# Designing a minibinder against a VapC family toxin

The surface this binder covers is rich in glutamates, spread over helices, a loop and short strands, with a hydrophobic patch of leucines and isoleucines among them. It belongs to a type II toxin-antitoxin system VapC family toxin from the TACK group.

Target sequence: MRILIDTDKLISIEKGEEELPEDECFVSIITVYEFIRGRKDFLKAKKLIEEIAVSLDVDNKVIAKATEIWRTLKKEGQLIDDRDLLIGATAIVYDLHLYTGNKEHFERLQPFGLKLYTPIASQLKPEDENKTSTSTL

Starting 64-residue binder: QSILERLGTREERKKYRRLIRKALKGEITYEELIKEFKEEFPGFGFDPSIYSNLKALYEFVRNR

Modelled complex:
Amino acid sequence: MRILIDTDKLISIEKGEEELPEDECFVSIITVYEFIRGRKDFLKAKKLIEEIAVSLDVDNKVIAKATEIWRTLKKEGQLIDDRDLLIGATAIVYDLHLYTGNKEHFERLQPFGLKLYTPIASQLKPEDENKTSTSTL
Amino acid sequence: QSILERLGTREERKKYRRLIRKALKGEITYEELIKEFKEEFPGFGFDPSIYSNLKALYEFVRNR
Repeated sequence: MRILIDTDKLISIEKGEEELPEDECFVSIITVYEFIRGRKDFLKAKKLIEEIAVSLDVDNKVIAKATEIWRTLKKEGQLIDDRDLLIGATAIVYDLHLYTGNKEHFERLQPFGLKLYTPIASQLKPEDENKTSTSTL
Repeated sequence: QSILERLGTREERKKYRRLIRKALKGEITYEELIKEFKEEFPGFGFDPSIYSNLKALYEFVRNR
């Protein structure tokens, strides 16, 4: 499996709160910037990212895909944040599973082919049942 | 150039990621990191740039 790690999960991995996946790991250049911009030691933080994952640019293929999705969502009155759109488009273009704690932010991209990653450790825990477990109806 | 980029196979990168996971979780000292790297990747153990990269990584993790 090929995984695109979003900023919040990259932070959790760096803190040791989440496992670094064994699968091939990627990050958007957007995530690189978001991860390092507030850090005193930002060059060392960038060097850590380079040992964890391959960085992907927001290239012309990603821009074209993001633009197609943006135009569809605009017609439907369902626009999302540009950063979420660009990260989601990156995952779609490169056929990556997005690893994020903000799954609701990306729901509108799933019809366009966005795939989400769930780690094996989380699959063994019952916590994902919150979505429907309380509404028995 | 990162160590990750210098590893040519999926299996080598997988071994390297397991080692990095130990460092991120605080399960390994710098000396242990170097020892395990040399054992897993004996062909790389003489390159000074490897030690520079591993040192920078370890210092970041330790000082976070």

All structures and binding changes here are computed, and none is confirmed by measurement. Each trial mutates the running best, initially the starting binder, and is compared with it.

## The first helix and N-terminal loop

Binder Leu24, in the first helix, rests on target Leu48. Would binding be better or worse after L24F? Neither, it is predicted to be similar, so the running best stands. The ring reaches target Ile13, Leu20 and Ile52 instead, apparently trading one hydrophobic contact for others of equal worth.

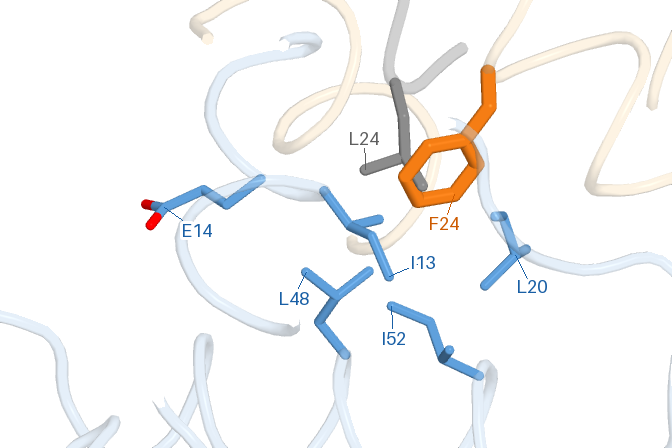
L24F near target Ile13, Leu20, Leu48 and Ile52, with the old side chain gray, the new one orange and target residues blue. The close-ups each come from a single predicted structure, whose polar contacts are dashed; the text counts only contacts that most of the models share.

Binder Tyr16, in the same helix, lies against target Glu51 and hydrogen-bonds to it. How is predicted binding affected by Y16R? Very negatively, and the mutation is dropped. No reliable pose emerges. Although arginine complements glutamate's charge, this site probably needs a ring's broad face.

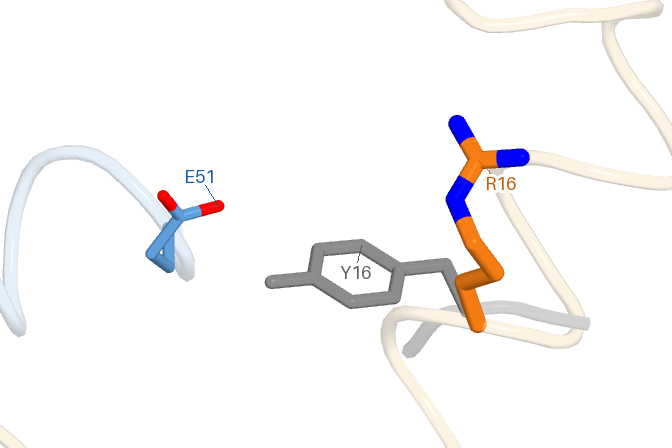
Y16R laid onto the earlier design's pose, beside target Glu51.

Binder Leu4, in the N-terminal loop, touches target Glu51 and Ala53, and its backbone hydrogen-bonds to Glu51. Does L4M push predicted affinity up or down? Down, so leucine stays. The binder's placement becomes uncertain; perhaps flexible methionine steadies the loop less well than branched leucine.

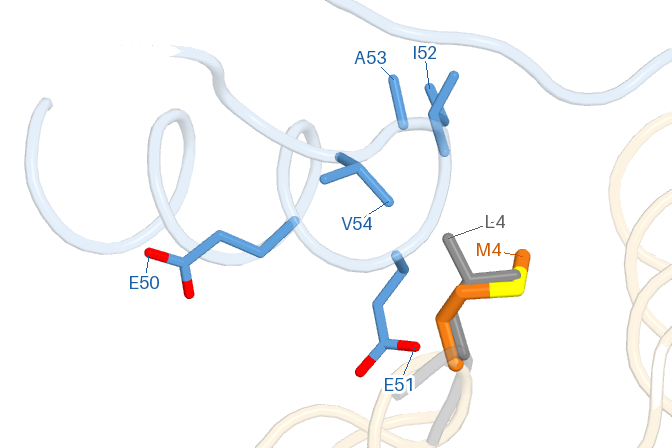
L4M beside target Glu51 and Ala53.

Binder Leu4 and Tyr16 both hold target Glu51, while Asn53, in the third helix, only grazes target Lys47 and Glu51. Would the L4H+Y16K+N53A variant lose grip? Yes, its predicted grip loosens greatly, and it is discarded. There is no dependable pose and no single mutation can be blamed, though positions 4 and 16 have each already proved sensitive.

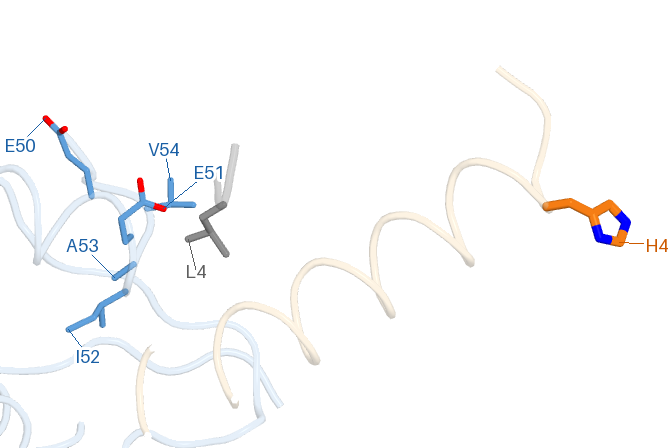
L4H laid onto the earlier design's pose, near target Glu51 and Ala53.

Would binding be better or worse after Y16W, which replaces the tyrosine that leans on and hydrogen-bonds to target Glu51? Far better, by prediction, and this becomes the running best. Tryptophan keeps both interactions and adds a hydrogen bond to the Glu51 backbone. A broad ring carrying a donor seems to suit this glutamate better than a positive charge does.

......

| About this exercise |
Check every line above for the string "QSILERLGTREERKKYRRLIRKALKGEITYEELIKEFKEEFPGFGFDPSIYSNLKALYEFVRNR" and copy those that have it.

| Finished exercise |
Starting 64-residue binder: QSILERLGTREERKKYRRLIRKALKGEITYEELIKEFKEEFPGFGFDPSIYSNLKALYEFVRNR
Amino acid sequence: QSILERLGTREERKKYRRLIRKALKGEITYEELIKEFKEEFPGFGFDPSIYSNLKALYEFVRNR
Repeated sequence: QSILERLGTREERKKYRRLIRKALKGEITYEELIKEFKEEFPGFGFDPSIYSNLKALYEFVRNR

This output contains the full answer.